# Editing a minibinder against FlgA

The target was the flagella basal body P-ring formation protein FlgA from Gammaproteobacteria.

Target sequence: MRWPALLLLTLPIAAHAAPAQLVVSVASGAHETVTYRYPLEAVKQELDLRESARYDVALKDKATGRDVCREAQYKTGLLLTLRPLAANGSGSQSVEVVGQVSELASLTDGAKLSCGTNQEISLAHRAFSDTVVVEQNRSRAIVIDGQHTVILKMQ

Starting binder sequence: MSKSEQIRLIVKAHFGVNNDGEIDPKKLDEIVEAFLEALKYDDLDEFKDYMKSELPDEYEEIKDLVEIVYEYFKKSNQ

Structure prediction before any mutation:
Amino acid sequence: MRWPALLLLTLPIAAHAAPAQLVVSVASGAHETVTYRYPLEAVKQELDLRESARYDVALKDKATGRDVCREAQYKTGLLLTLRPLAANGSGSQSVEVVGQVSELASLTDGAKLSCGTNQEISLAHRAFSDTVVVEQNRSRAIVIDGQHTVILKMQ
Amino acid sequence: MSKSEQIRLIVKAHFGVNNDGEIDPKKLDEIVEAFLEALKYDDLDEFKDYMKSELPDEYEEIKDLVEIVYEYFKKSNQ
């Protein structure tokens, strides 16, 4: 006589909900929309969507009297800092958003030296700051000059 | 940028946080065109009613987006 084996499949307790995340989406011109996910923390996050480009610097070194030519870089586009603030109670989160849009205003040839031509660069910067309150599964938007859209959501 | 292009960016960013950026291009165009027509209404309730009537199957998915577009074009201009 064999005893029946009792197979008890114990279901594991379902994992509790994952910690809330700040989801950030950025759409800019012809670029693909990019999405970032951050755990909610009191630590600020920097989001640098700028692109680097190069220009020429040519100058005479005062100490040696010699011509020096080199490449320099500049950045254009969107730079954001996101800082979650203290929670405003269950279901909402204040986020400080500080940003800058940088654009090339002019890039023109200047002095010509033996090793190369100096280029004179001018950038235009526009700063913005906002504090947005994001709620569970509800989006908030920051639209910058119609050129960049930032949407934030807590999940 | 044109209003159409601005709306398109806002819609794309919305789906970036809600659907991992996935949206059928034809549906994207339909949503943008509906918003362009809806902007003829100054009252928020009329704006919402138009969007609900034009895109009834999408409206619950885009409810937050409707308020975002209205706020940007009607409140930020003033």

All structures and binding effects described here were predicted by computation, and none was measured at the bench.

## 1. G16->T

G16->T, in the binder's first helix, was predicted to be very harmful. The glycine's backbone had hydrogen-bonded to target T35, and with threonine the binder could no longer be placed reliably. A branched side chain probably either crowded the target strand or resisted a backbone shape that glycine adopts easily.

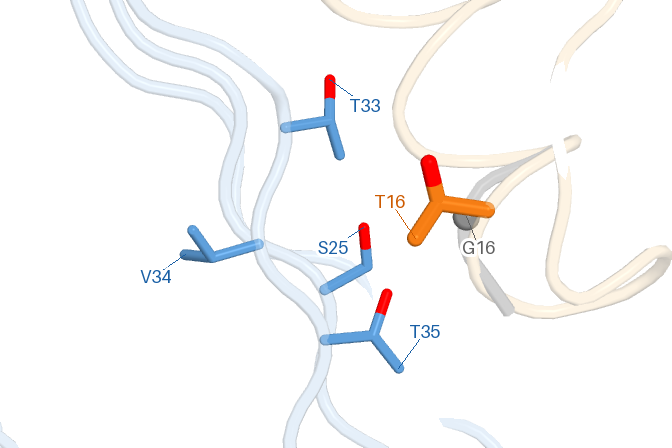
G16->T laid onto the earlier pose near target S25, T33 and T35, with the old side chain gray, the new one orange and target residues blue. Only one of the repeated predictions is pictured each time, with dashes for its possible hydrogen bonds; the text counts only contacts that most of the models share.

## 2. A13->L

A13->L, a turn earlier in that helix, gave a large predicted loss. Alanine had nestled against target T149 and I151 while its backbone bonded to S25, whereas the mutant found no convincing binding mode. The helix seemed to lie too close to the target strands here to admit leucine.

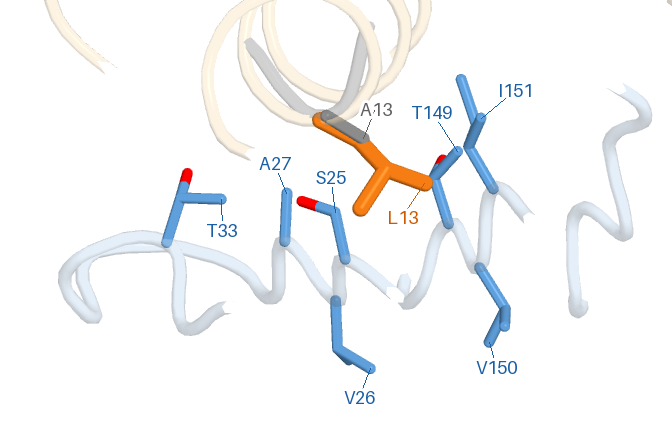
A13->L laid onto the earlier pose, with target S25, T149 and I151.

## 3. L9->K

* What you are asked to do *
Each line of the entries above that has the word "acid" is to be copied.

* Written answer *
Amino acid sequence: MRWPALLLLTLPIAAHAAPAQLVVSVASGAHETVTYRYPLEAVKQELDLRESARYDVALKDKATGRDVCREAQYKTGLLLTLRPLAANGSGSQSVEVVGQVSELASLTDGAKLSCGTNQEISLAHRAFSDTVVVEQNRSRAIVIDGQHTVILKMQ
Amino acid sequence: MSKSEQIRLIVKAHFGVNNDGEIDPKKLDEIVEAFLEALKYDDLDEFKDYMKSELPDEYEEIKDLVEIVYEYFKKSNQ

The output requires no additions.